Dava konusu hakkın davacıya ödenmesi, verilmesi ya da müdahalenin kaldırılması, davacı ve davalı sıfatının birleşmesi, yeni çıkan bir kanun yada Anayasa Mahkemesi kararı ile ya da kişiye sıkı sıkıya bağlı ve mirasçılara geçmeyen bir hakka ilişkin davalarda taraflardan birinin ölümü gibi nedenlerle artık dava konusu edilen talep hakkında olumlu ya da olumsuz bir karar verilmesine gerek ya da neden kalmıyorsa, burada davanın konusuz kalmasından söz edilebilir.
Bu durumda, somut olayda mahkemenin, bir tespit hükmü niteliğinde olmak üzere dava açıldıktan sonra hasıl olan yasa değişikliği nedeniyle, davacının dava açmasında haksız sayılamayacağı cihetle; sadece konusuz kalan dava hakkında karar verilmesine yer olmadığına dair karar verilerek, davacı yararına maktu vekalet ücreti takdir edilmesi ve yapmış olduğu yargılama giderlerinin davalıdan tahsiline şeklinde hüküm kurulması gerekmektedir.
Belirtilen bu ilke ve kurallar ışığında somut olay değerlendirildiğinde; davacı tarafından, aynı dava içerisinde ……… bedellerinin ……’nın düzenleyici işlemlerine aykırı olarak alındığı hususunun irdelenerek, alınan bu bedellerin davalıdan tahsili ile tarafına verilmesi yönünde talepte bulunulmuş olmasına rağmen (diğer bir deyişle davacı talebi tek olmasına ve birleşen davada bulunmamasına rağmen) mahkemece, tek bir taleple ilgili olarak ……… bedellerinin ……’nın düzenleyici işlemlerine aykırı olarak fazla alındığına yönelik davasının reddine; davacının davalı kurumca tahsil edilen ……… bedellerinin iadesine yönelik davasının konusuz kaldığından karar verilmesine yer olmadığına şeklinde birden fazla hüküm kurulması ve ayrı ayrı vekalet ücretine hükmedilmesi hatalı görülmüştür.

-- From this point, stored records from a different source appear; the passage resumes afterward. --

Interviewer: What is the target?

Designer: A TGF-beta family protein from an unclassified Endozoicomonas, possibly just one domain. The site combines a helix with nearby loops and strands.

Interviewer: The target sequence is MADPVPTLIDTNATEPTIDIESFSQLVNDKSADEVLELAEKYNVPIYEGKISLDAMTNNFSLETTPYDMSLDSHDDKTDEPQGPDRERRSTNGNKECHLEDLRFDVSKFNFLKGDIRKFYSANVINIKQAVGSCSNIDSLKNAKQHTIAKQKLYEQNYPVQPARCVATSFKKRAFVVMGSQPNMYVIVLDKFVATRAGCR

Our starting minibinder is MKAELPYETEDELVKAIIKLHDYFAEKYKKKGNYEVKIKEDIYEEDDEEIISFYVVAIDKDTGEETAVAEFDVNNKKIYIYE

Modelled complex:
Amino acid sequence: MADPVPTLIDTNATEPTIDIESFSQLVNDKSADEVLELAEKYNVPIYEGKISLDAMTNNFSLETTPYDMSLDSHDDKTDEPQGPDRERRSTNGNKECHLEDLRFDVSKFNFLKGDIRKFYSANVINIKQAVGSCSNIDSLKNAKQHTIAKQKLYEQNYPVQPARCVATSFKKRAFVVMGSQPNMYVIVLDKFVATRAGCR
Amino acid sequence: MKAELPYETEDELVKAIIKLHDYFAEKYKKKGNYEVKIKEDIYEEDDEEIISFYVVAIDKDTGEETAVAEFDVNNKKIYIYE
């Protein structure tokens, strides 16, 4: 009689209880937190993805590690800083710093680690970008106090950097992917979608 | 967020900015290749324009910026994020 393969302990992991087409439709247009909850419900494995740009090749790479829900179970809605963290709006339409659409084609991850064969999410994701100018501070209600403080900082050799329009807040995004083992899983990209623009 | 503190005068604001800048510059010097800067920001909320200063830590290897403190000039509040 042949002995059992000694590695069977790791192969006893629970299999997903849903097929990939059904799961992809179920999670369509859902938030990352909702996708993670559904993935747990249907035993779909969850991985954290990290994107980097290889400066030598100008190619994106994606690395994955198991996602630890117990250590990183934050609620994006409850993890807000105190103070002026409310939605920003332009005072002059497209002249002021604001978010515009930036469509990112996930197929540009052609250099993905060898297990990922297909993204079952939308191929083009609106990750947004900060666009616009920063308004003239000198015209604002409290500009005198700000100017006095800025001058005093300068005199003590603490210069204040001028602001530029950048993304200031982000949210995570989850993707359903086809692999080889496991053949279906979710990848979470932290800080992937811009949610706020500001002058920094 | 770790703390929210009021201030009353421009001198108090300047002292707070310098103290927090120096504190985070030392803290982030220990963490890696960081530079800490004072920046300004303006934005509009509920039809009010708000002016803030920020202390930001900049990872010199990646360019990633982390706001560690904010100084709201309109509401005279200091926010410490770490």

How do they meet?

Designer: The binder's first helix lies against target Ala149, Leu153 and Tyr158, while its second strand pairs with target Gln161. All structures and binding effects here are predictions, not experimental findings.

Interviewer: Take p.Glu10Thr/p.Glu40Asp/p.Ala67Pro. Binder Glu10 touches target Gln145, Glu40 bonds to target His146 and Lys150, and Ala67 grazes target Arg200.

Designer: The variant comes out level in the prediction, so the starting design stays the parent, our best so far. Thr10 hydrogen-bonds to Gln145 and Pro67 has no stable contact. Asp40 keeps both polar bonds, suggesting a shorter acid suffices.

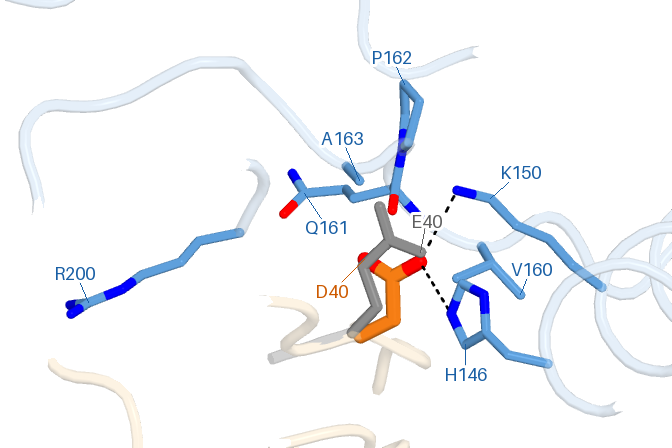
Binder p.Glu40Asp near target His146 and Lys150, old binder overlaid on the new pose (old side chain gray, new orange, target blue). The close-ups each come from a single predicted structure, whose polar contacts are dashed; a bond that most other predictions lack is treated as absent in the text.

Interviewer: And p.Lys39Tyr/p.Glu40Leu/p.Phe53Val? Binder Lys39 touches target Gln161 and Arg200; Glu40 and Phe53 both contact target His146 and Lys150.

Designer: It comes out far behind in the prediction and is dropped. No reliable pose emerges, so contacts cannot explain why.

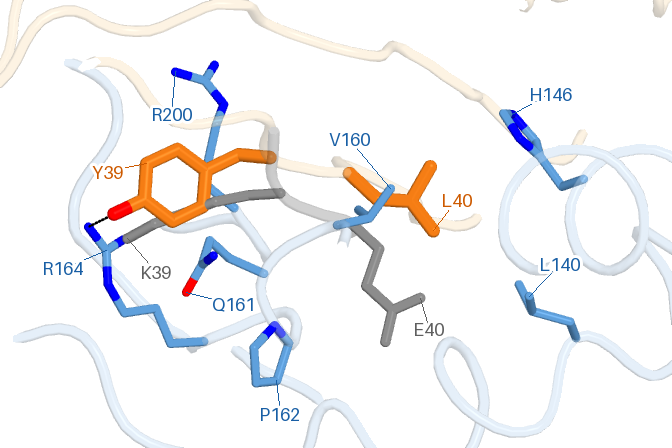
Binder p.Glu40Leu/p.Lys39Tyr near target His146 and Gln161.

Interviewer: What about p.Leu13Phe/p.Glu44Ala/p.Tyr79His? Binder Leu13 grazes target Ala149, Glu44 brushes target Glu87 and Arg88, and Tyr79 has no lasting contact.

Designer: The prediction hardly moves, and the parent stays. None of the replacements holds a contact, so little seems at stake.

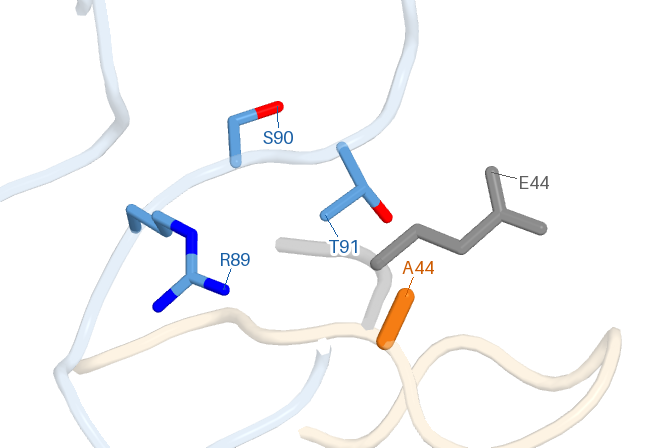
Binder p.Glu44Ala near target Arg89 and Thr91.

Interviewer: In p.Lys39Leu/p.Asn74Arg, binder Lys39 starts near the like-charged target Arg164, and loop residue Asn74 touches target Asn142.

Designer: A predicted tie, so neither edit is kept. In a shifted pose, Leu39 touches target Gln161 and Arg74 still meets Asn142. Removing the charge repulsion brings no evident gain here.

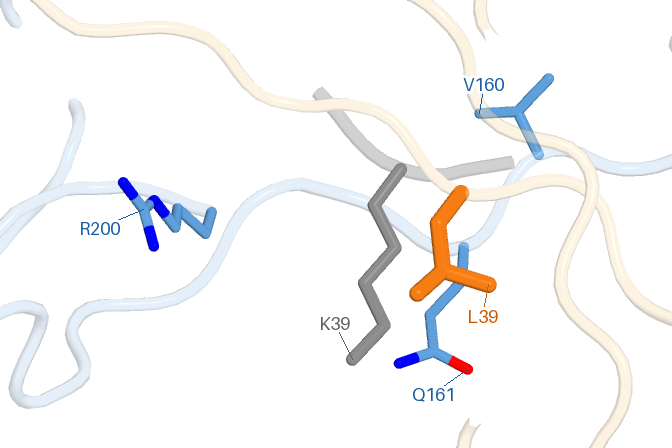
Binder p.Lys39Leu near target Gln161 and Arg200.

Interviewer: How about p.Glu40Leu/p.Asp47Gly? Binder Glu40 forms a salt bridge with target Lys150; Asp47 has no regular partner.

SONUÇ: Yukarıda birinci bentte açıklanan nedenlerle davacının sair temyiz itirazlarının reddine, ikinci bentte açıklanan nedenlerle hükmün HUMK.nun 428. maddesi gereğince davacı yararına BOZULMASINA ve peşin alınan temyiz harcının istek halinde temyiz edene iadesine, 6100 sayılı HMK’nun geçici madde 3 atfıyla 1086 sayılı HUMK.nun 440.maddesi gereğince kararın tebliğinden itibaren 15 günlük süre içerisinde karar düzeltme yolu açık olmak üzere, 24/12/2018 tarihinde oy birliğiyle karar verildi.